A British-Russian dissident and opponent of Vladimir Putin, freed in the most high-profile prison swap since the end of the Cold War, has described the brutal treatment he suffered during 11 months of solitary confinement in Siberia.
Vladimir Kara-Murza spent 23-and-a-half hours a day in a tiny cell as part of his 25-year sentence for speaking out against Russia’s war of aggression in Ukraine. The 43-year-old, who served two-and-a-half years of his total sentence before being released in August, spoke of talking to walls and willing away the days “no longer understanding what’s real and what’s imaginary”.
In an exclusive interview with The Independent hours after touching down in Britain for the first time since the USbrokered prison deal with the Kremlin, the Cambridge-educated activist relived his horrifying experience in unflinching detail.
Kara-Murza said the exchange was not merely a swap but a “lifesaving mission”. The death in prison in February of fellow dissident Alexei Navalny, which he described as a Kremlinorchestrated murder, underscored the danger he was in.

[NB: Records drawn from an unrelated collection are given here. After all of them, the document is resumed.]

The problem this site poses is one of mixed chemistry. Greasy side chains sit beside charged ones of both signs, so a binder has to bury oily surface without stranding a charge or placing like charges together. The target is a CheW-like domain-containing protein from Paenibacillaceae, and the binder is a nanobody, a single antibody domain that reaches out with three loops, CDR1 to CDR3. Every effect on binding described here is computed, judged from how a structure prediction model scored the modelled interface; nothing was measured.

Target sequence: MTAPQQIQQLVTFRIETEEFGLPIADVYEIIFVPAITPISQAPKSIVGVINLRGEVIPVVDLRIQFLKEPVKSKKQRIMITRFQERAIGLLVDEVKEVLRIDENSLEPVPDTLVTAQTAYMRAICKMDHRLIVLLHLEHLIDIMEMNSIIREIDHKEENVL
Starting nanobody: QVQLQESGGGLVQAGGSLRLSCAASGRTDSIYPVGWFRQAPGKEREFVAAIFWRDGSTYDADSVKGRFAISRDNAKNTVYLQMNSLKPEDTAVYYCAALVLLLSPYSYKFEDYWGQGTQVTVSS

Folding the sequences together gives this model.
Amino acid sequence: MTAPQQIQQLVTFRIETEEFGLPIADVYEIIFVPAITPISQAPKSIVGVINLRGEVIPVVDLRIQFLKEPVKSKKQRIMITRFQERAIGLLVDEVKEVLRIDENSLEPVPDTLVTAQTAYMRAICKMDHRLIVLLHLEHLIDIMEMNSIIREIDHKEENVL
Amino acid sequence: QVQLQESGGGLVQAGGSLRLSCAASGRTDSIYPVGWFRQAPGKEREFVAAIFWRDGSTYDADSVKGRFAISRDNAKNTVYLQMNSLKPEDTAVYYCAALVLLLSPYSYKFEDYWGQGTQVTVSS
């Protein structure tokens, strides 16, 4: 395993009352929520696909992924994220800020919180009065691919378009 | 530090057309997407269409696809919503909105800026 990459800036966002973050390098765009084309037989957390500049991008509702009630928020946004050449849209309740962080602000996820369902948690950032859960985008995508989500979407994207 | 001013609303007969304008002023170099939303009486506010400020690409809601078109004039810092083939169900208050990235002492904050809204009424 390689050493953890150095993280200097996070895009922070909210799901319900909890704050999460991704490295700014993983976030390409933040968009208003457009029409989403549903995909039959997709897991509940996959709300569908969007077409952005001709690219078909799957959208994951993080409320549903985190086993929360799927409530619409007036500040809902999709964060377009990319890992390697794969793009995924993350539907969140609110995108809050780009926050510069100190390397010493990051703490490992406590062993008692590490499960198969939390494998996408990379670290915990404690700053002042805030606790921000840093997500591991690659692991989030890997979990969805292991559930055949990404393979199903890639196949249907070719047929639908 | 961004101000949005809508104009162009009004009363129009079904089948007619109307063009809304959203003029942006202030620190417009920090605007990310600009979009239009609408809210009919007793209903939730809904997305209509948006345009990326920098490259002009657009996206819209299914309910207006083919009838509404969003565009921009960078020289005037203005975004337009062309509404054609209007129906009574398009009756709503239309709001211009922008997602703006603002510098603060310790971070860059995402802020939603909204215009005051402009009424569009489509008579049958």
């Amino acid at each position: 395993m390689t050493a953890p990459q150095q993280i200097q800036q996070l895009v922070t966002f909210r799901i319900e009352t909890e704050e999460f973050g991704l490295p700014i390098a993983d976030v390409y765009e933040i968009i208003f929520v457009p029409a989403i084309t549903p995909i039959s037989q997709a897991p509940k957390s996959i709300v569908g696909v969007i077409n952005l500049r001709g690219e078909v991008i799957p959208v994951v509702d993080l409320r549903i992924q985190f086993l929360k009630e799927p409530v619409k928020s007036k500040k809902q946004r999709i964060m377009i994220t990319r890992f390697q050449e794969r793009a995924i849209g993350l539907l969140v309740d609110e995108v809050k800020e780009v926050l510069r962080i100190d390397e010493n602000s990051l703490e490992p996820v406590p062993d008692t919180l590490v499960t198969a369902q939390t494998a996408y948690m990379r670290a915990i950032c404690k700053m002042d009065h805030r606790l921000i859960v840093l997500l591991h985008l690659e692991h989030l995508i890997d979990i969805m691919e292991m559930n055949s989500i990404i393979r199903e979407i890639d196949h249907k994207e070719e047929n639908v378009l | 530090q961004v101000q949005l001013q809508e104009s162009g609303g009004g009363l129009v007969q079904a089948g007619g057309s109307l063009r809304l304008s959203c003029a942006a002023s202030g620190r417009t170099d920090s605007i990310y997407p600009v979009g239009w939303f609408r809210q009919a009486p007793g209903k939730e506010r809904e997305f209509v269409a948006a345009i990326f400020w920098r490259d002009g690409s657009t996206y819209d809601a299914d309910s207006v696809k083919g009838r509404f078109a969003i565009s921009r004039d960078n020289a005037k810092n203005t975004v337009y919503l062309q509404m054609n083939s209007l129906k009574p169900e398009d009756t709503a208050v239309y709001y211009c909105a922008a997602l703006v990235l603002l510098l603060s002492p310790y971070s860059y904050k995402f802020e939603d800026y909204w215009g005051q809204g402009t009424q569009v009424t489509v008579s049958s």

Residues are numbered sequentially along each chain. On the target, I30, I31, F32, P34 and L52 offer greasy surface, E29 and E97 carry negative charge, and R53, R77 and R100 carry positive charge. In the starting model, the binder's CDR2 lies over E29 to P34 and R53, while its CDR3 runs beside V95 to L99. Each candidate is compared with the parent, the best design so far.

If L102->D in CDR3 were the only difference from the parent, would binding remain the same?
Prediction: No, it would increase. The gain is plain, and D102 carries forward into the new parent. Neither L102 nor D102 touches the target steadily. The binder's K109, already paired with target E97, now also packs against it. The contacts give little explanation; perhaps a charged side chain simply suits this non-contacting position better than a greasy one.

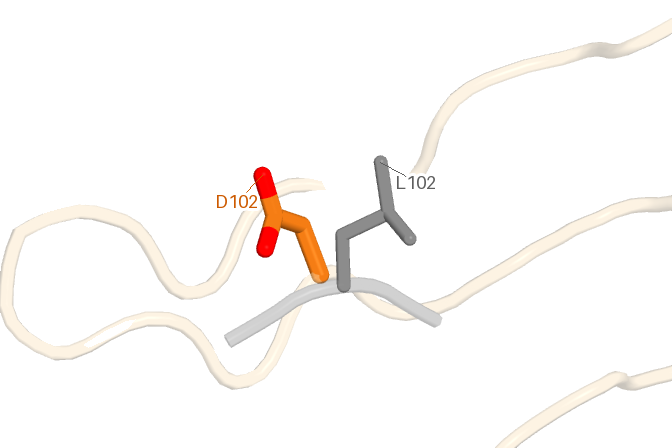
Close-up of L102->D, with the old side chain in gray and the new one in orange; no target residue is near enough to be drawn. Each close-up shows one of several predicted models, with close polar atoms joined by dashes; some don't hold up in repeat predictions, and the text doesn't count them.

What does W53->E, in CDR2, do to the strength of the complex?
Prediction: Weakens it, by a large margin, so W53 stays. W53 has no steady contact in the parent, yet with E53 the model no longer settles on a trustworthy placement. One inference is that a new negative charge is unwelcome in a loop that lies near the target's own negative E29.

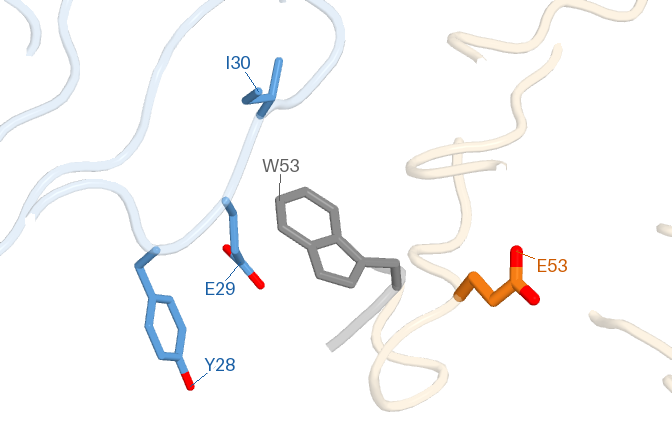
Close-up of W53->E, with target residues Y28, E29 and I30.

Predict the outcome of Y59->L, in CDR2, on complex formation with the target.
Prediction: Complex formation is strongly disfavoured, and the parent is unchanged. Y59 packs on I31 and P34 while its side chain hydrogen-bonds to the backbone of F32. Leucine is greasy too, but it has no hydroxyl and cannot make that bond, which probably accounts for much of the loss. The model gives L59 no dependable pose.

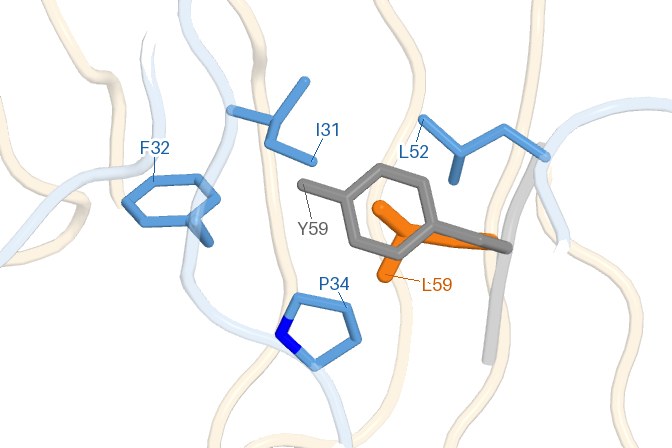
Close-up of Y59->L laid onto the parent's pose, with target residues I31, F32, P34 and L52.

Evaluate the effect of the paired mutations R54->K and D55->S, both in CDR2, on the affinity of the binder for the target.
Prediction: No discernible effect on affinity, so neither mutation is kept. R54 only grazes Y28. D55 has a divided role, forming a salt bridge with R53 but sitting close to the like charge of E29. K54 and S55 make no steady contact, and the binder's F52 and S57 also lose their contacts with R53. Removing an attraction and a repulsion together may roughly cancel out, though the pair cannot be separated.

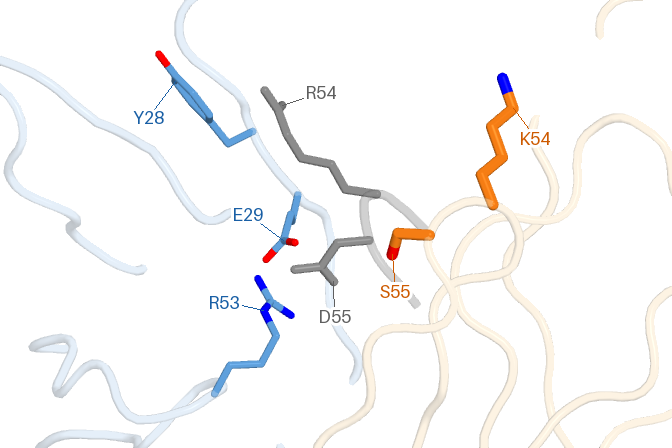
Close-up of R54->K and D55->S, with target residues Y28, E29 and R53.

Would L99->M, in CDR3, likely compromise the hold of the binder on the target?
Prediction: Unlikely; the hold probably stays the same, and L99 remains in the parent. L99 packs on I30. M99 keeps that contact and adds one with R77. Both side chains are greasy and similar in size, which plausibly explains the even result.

“Mentally, psychologically, emotionally, just to be locked up in a cupboard day after day, week after week, month after month, without as much as saying hello to anybody, it’s really, really not easy,” he said at a hotel near the House of Commons.
“After about two or three weeks, your mind really starts playing tricks on you. You start forgetting words. You start forgetting names. You start speaking to walls. You stop understanding what’s real and what’s imaginary.”
Kara-Murza was arrested in Moscow in April 2022 – two months after Mr Putin launched his full-scale invasion of Ukraine – for giving speeches around the world about the war crimes Russia’s forces were committing against civilians.